→ What you should do
The expected answer comprises all lines from the entries that contain the string "SYKPVIVVHGLFDSSYSFRHLLEYINETHPGTVVTVLDLFDGRESLRPLWEQVQGFREAVVPIMAKAPQGVHLICYSQGGLVCRALLSVMDDHNVDSFISLSSPQMGQYGDTDYLKWLFPTSMRSNLYRICYSPWGQEFSICNYWHDPHHDDLYLNASSFLALINGERDHPNATVWRKNFLRVGHLVLIGGPDDGVITPWQSSFFGFYDANETVLEMEEQLVYLRDSFGLKTLLARGAIVRCPMAGISHTAWHSNRTLYETCIEPWLS".

Data for the task Start Marker

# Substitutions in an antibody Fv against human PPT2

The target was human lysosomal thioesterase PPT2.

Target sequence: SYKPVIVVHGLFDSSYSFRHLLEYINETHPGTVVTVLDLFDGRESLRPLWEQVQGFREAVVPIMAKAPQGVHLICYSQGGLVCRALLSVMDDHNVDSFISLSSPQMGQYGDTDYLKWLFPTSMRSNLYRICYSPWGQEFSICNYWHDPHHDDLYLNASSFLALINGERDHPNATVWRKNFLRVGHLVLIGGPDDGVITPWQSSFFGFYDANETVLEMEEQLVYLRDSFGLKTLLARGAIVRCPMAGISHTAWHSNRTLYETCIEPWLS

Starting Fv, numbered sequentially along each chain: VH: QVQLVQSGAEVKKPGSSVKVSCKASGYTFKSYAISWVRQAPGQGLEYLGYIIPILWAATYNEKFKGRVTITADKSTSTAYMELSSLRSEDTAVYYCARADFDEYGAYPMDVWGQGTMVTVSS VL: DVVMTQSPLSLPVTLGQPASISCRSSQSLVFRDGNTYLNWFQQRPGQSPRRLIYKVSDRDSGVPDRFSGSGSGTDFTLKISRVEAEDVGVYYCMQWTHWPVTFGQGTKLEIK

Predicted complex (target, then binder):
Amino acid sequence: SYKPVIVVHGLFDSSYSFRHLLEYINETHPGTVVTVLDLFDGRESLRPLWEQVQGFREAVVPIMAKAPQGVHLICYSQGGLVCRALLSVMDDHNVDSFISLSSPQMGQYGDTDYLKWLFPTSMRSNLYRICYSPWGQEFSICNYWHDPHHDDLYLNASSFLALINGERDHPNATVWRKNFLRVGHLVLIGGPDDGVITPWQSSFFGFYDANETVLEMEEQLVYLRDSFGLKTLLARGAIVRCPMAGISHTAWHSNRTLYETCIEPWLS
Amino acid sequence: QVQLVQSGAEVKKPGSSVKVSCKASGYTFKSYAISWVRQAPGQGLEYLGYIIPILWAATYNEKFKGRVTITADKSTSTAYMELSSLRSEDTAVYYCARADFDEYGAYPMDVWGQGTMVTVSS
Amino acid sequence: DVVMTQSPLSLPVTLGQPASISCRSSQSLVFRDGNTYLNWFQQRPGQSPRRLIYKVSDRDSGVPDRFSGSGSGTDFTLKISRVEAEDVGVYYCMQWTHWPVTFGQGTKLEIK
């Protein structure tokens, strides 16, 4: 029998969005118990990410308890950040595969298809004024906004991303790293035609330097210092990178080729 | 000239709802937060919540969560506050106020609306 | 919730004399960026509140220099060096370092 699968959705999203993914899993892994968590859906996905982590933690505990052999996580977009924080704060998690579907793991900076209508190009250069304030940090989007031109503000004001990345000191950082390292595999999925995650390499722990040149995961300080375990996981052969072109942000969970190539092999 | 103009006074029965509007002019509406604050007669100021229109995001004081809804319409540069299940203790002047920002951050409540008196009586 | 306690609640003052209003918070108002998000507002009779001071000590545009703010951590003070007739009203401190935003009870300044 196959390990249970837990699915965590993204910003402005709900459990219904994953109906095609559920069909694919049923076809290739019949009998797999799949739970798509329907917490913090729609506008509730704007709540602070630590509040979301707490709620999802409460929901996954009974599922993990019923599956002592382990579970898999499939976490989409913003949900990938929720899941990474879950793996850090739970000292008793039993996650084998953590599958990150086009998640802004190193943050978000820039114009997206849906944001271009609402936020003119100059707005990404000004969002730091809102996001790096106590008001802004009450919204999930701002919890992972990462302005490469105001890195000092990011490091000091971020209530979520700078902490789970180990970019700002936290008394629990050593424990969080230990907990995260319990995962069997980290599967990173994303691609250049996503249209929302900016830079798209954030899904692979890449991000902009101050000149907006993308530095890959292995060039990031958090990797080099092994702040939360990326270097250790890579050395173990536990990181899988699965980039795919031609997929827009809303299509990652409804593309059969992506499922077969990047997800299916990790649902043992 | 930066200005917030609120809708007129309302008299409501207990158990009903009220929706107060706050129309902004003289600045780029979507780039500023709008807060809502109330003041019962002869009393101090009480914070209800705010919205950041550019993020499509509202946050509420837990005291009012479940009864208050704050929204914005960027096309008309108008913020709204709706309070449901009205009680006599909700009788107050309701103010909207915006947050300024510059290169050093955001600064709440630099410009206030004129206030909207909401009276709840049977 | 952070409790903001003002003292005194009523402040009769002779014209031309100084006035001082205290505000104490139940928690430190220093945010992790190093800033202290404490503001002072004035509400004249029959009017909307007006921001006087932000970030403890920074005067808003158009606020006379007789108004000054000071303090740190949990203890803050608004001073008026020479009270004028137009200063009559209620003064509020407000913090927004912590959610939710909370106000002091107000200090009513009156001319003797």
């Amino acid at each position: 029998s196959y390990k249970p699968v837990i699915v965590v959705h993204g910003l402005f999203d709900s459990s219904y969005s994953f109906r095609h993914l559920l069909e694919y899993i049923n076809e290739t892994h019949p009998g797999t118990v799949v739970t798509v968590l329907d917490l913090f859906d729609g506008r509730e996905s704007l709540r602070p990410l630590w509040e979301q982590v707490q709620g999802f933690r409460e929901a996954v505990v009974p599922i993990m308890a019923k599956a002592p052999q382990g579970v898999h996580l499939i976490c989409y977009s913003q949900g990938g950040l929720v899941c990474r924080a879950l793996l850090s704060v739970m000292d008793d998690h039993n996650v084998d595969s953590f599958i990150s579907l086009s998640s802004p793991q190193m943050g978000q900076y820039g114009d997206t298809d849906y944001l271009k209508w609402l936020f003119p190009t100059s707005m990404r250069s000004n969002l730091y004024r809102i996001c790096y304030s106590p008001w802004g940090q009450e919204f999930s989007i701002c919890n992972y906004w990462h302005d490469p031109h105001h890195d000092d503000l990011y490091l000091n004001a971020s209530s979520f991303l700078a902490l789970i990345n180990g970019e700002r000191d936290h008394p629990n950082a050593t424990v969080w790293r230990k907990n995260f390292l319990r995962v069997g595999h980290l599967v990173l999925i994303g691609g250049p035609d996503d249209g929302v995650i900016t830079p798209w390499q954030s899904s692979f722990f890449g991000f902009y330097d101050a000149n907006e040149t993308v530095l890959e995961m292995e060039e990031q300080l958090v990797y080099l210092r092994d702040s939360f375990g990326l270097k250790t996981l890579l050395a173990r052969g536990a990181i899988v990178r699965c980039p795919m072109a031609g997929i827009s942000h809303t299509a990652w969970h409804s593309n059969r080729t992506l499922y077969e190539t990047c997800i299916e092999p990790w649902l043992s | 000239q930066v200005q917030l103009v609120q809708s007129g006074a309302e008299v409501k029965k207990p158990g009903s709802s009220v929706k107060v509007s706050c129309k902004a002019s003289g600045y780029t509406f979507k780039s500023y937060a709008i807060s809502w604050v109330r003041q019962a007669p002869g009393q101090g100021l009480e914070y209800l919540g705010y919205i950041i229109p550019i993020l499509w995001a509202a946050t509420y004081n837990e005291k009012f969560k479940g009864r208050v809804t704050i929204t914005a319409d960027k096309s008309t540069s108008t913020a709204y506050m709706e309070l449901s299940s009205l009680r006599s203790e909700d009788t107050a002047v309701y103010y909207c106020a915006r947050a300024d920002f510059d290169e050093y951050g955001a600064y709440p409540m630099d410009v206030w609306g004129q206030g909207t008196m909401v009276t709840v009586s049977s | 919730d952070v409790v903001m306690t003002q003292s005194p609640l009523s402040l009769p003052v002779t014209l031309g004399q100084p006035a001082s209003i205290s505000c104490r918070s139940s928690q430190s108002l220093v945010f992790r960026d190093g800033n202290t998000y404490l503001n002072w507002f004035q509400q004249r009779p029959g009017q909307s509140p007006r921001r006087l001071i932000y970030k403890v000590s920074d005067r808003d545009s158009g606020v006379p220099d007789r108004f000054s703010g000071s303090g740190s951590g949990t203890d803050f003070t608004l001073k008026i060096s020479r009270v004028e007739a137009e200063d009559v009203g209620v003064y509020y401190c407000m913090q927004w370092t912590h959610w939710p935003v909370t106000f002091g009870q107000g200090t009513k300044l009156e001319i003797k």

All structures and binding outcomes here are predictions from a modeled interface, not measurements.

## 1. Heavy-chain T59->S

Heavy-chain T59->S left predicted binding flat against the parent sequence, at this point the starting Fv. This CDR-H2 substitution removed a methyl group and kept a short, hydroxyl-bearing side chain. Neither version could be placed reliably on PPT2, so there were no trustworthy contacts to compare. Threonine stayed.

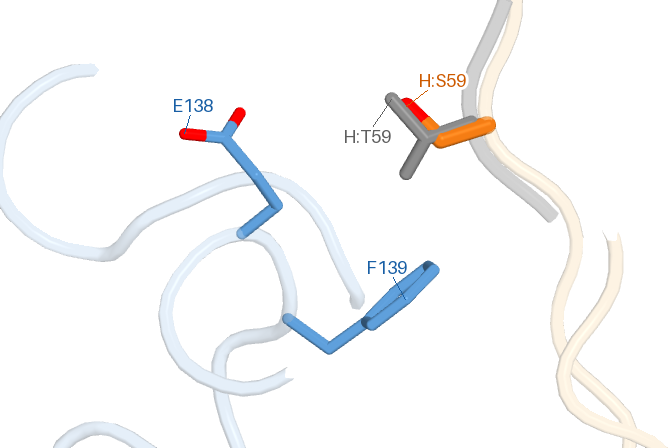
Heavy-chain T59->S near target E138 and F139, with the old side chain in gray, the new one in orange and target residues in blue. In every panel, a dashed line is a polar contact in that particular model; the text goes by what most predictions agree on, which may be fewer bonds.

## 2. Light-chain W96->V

Data for the task End Marker

→ Written answer
Target sequence: SYKPVIVVHGLFDSSYSFRHLLEYINETHPGTVVTVLDLFDGRESLRPLWEQVQGFREAVVPIMAKAPQGVHLICYSQGGLVCRALLSVMDDHNVDSFISLSSPQMGQYGDTDYLKWLFPTSMRSNLYRICYSPWGQEFSICNYWHDPHHDDLYLNASSFLALINGERDHPNATVWRKNFLRVGHLVLIGGPDDGVITPWQSSFFGFYDANETVLEMEEQLVYLRDSFGLKTLLARGAIVRCPMAGISHTAWHSNRTLYETCIEPWLS
Amino acid sequence: SYKPVIVVHGLFDSSYSFRHLLEYINETHPGTVVTVLDLFDGRESLRPLWEQVQGFREAVVPIMAKAPQGVHLICYSQGGLVCRALLSVMDDHNVDSFISLSSPQMGQYGDTDYLKWLFPTSMRSNLYRICYSPWGQEFSICNYWHDPHHDDLYLNASSFLALINGERDHPNATVWRKNFLRVGHLVLIGGPDDGVITPWQSSFFGFYDANETVLEMEEQLVYLRDSFGLKTLLARGAIVRCPMAGISHTAWHSNRTLYETCIEPWLS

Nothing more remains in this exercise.